- Assignment -
Please copy each line in the records below that contains the string "gives".

(Data extracted from a collection)
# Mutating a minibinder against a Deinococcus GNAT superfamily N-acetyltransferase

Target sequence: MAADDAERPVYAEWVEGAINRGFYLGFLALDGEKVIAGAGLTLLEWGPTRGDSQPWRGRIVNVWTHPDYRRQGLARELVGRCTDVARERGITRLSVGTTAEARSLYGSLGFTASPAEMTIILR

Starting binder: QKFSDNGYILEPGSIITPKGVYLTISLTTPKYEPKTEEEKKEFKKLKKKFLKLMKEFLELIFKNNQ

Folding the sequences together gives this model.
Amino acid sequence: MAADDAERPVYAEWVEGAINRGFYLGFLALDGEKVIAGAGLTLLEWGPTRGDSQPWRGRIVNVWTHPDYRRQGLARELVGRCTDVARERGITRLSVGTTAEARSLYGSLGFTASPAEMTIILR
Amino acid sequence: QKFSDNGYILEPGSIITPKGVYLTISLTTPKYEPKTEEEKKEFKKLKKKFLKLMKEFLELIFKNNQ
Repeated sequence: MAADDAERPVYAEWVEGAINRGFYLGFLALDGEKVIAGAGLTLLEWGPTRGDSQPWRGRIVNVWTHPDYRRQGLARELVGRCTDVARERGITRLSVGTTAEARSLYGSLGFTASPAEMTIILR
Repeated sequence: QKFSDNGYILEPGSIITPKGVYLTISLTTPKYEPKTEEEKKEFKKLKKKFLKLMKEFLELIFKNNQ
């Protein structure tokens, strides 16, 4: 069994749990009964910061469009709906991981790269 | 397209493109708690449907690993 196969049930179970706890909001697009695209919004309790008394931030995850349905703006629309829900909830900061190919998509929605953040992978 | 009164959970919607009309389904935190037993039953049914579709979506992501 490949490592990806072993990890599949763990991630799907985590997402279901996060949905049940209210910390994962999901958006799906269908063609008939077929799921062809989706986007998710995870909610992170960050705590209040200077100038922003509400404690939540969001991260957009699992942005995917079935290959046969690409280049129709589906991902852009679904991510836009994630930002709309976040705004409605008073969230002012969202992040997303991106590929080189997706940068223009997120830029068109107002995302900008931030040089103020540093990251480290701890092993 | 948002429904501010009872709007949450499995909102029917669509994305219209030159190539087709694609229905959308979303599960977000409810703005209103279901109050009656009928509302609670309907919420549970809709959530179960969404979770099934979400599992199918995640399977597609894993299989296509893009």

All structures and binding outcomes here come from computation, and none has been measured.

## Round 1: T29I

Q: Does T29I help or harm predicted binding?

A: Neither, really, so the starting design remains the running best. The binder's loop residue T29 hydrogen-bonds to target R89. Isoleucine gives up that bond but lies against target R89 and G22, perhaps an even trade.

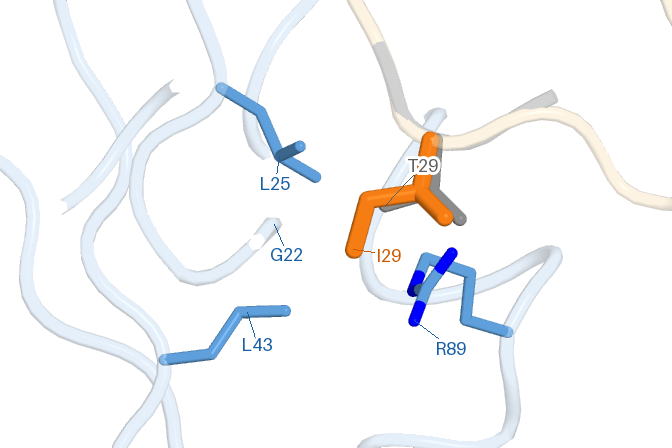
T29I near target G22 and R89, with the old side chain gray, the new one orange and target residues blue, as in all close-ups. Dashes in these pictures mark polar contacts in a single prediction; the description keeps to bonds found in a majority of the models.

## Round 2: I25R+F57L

- Task answer -
Folding the sequences together gives this model.
A: Neither, really, so the starting design remains the running best. The binder's loop residue T29 hydrogen-bonds to target R89. Isoleucine gives up that bond but lies against target R89 and G22, perhaps an even trade.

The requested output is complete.